California homeowners may be able to take advantage of principal reductions from Bank of America thanks to a new initiative in conjunction with the Hardest Hit Fund and the California Housing Finance Agency, as new efforts to offer principal forgiveness for underwater borrowers are underway in one of the nation’s hardest hit states, in terms of underwater home loans. Numerous financial institutions have been offering home loan modifications as a way to bring about more affordability when it comes to paying a monthly mortgage payment, but certain states, like California, have seen a particularly distressful situation as property values have plummeted and levels of unemployment have remained quite problematic.
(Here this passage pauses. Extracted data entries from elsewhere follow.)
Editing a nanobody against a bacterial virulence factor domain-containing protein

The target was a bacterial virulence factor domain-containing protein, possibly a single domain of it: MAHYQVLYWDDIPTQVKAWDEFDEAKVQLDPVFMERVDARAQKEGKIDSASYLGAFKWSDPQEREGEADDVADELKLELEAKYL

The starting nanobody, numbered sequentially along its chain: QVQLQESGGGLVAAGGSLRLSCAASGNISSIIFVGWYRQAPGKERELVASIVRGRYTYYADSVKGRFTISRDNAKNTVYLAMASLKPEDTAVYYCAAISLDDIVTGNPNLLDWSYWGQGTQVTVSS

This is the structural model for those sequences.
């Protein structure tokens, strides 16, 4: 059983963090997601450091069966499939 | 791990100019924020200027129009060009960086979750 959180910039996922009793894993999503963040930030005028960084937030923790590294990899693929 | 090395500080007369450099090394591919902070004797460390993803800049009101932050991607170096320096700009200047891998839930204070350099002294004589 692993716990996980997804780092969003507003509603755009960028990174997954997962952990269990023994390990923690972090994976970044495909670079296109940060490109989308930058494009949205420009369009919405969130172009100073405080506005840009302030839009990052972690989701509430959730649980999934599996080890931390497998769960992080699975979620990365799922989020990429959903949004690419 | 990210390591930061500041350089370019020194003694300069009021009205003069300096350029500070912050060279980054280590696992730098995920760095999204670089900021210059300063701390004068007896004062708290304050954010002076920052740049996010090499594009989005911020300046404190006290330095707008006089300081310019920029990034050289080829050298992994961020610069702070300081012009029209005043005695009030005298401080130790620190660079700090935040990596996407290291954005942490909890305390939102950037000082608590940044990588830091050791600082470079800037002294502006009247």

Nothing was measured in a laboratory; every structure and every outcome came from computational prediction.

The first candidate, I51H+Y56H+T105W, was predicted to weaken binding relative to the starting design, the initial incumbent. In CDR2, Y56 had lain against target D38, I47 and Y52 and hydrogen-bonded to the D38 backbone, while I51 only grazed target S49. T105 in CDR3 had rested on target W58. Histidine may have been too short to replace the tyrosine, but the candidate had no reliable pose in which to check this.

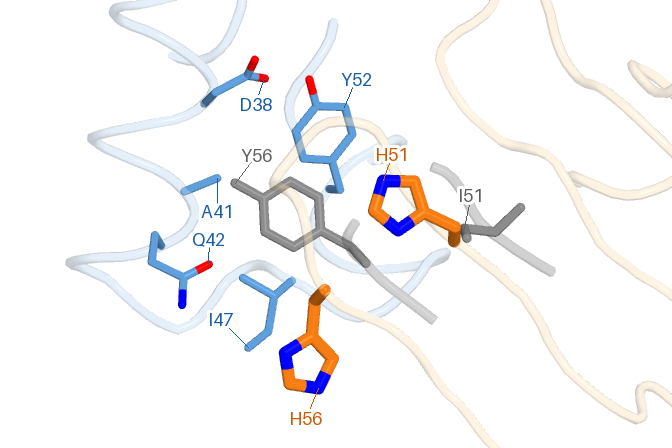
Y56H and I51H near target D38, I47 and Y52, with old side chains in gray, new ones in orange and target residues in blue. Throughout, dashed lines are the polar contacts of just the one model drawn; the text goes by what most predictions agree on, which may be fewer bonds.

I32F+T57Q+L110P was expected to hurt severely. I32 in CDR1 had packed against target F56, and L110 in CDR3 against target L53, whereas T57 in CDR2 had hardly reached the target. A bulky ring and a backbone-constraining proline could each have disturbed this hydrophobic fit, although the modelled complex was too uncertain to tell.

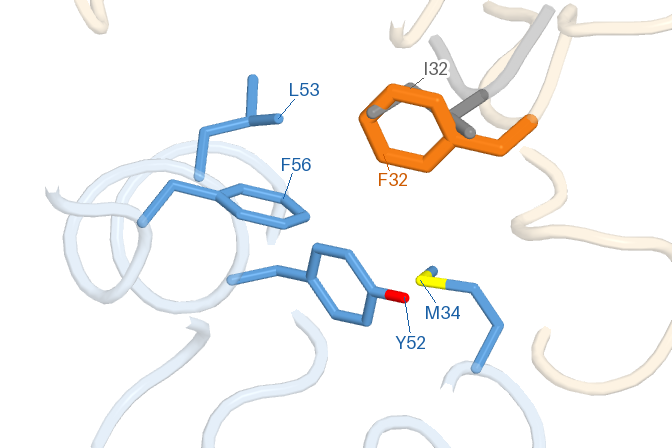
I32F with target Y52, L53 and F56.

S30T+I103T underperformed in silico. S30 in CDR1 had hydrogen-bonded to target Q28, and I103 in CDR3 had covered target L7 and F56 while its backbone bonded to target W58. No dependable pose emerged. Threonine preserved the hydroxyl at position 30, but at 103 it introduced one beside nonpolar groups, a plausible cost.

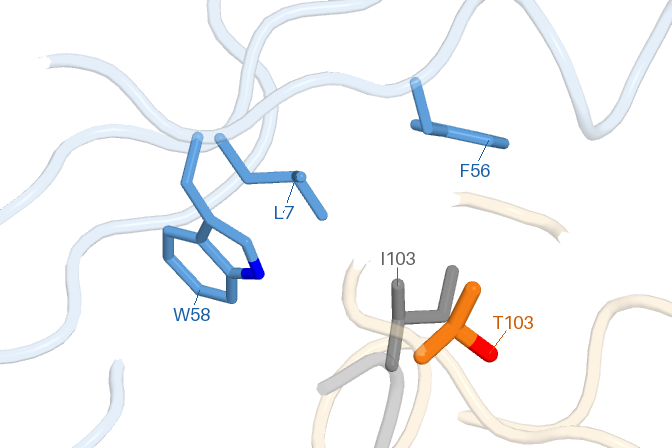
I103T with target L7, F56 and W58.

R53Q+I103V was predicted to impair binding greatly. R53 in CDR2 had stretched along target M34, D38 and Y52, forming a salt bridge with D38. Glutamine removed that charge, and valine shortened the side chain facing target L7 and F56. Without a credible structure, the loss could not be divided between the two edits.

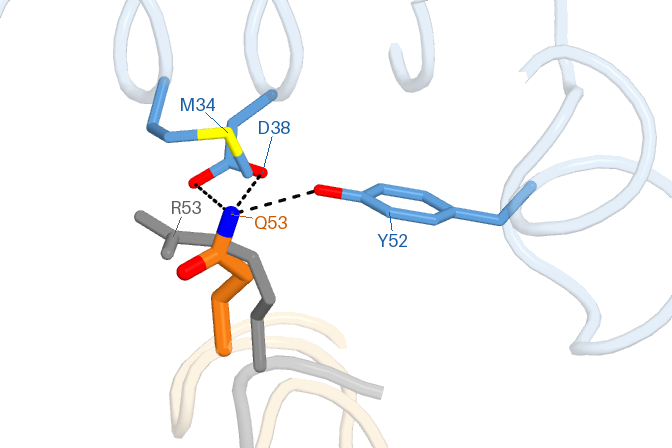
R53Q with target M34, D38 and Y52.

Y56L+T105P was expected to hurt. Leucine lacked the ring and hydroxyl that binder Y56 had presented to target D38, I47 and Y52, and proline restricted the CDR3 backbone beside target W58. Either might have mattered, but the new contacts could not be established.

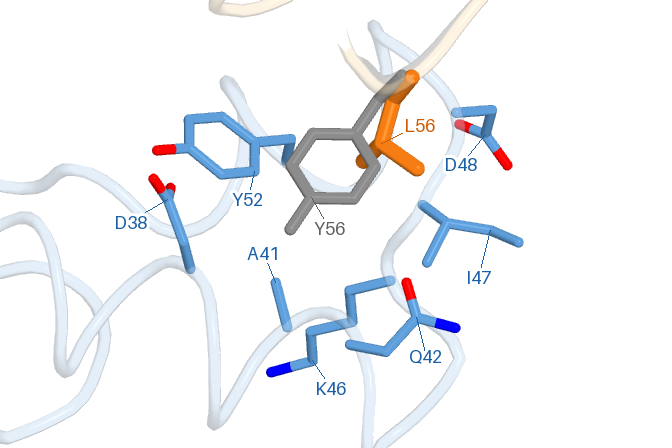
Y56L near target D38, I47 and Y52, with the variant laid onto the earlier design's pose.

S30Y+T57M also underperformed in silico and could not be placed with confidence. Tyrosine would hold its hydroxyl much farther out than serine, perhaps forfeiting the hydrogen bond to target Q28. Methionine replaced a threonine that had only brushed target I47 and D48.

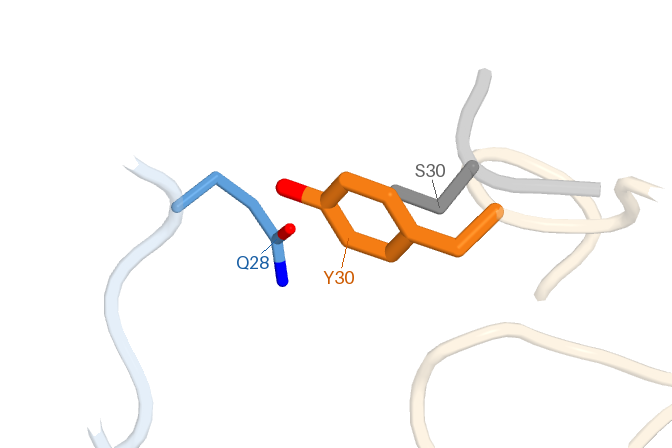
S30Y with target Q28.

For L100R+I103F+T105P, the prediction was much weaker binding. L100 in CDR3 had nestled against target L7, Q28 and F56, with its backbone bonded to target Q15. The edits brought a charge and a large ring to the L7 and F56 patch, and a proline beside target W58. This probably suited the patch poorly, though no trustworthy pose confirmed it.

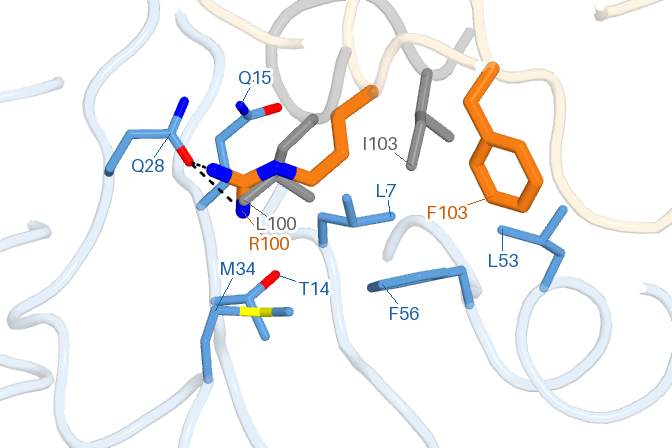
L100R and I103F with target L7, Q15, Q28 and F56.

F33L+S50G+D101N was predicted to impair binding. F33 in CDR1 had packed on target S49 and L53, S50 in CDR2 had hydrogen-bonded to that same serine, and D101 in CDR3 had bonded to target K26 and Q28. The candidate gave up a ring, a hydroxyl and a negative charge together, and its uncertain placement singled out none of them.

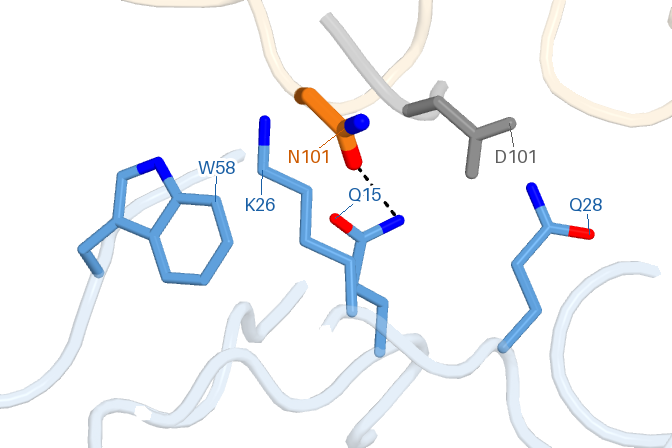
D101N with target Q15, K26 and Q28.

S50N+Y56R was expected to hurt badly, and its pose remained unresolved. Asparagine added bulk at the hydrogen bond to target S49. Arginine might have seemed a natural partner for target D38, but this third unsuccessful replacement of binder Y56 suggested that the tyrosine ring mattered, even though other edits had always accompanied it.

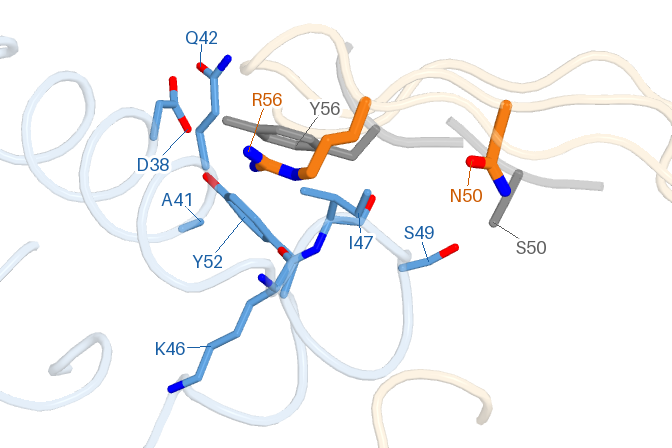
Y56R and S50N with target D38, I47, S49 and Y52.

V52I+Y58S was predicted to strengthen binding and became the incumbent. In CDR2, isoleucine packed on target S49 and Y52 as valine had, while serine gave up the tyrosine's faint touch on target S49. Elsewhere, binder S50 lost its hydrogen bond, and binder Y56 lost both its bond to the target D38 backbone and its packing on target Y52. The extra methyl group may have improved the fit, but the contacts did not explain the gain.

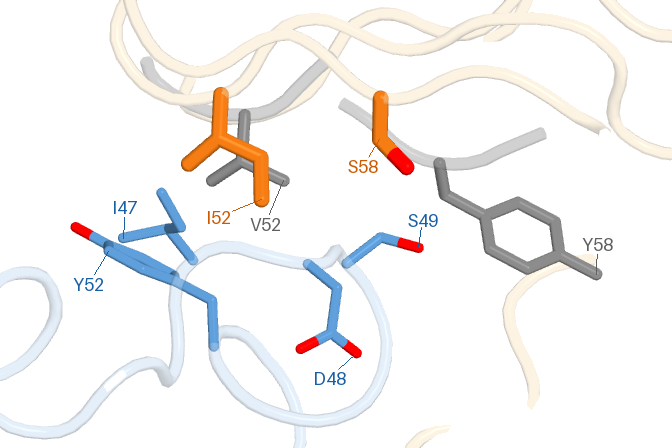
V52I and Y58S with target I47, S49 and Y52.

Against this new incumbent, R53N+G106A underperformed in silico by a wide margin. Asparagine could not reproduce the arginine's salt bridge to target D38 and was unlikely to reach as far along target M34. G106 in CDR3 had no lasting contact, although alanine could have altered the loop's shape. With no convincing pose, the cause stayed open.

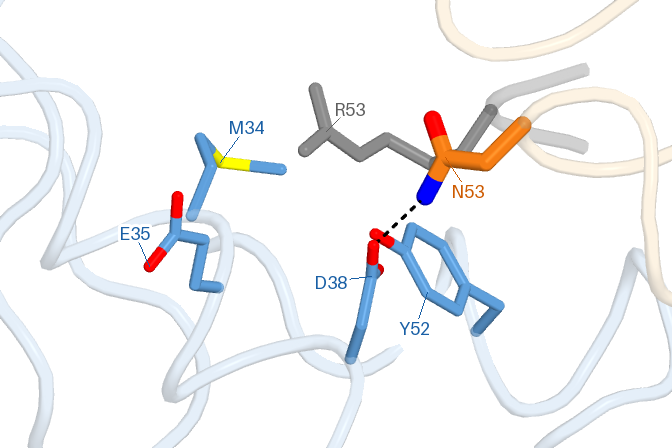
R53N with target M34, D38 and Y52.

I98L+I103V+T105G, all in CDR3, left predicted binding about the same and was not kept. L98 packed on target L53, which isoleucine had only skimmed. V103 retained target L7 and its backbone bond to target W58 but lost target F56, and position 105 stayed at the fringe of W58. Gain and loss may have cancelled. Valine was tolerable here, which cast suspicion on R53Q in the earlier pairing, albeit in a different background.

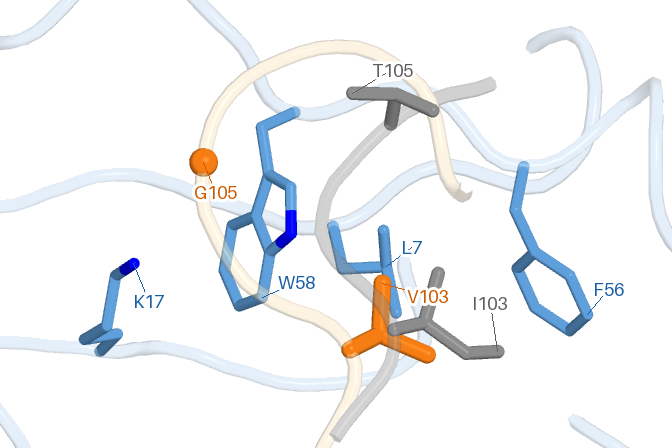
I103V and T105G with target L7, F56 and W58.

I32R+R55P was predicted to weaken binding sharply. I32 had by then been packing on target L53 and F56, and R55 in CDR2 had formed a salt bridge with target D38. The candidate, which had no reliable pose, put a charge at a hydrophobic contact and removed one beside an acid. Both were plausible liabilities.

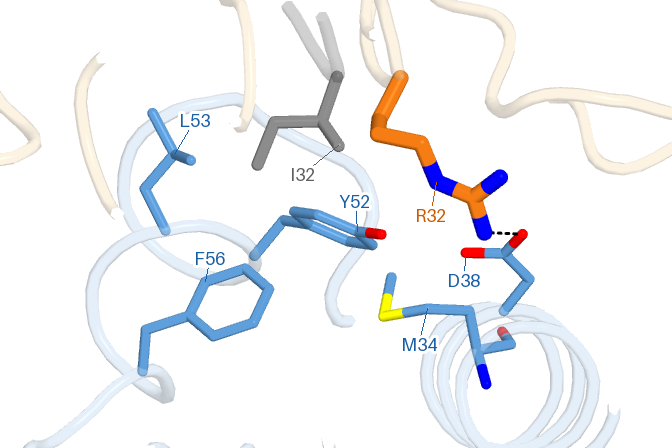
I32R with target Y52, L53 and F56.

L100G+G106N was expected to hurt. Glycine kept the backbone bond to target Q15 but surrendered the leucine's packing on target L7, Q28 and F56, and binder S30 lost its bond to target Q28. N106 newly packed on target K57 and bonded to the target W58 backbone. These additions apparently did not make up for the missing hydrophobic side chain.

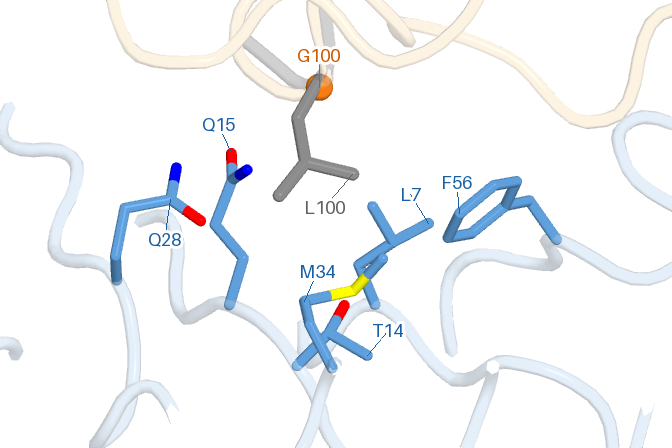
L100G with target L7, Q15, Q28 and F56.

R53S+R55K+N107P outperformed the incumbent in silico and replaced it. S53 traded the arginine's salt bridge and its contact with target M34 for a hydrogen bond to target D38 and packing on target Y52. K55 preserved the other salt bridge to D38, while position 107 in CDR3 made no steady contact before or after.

Yet, Housingwire.com reported that Bank of America is one of the major lenders that will launch a new program in the coming weeks that could bring principal write-downs to California, as many states who are using funds from the Hardest Hit Program to offer solutions from their state housing agencies are looking for ways to address underwater mortgages, among other things. Many programs from the HHF which have been implemented in these particular states where unemployment and negative equity have been troubling are in a position to help homeowners find either unemployment assistance, underwater home loan aid, and there are even some states that may bring homeowners current when they are behind on their mortgage, but mortgage servicers usually have to sign on before homeowners can take advantage of these programs.
While principal reductions have been a debated issue and in the coming days major financial institutions are set to speak with government officials about offering more write-downs on a larger scale, typically in association with modifications, there are some commentators who feel that principle reductions could be problematic. Obviously, there are apparent reasons for some financial institutions opposing principle right down, but there are also complaints that some homeowners may receive principal forgiveness while other homeowners, who may also have negative equity but not as severe, may not qualify for a principal reduction, and many have seen this as a moral hazard.
Understandably, not all homeowners will be able to receive principal forgiveness even when negative equity is in place, but it’s hoped that solutions through either programs like the Hardest Hit Fund or initiatives directly from servicers will be able to offer some form of mortgage principal assistance if they write-down in a homeowner’s principal, coupled with a modification, prevent foreclosure and offer long-term solutions. Some homeowners may have received principal forgiveness, yet found themselves in a situation where they lost their home to foreclosure anyway, and it’s hoped that instances where this particular predicament arises can be avoided, but homeowners in a negative equity situation may be helped in the coming weeks as more banks and officials are beginning to address negative equity and principal write-downs.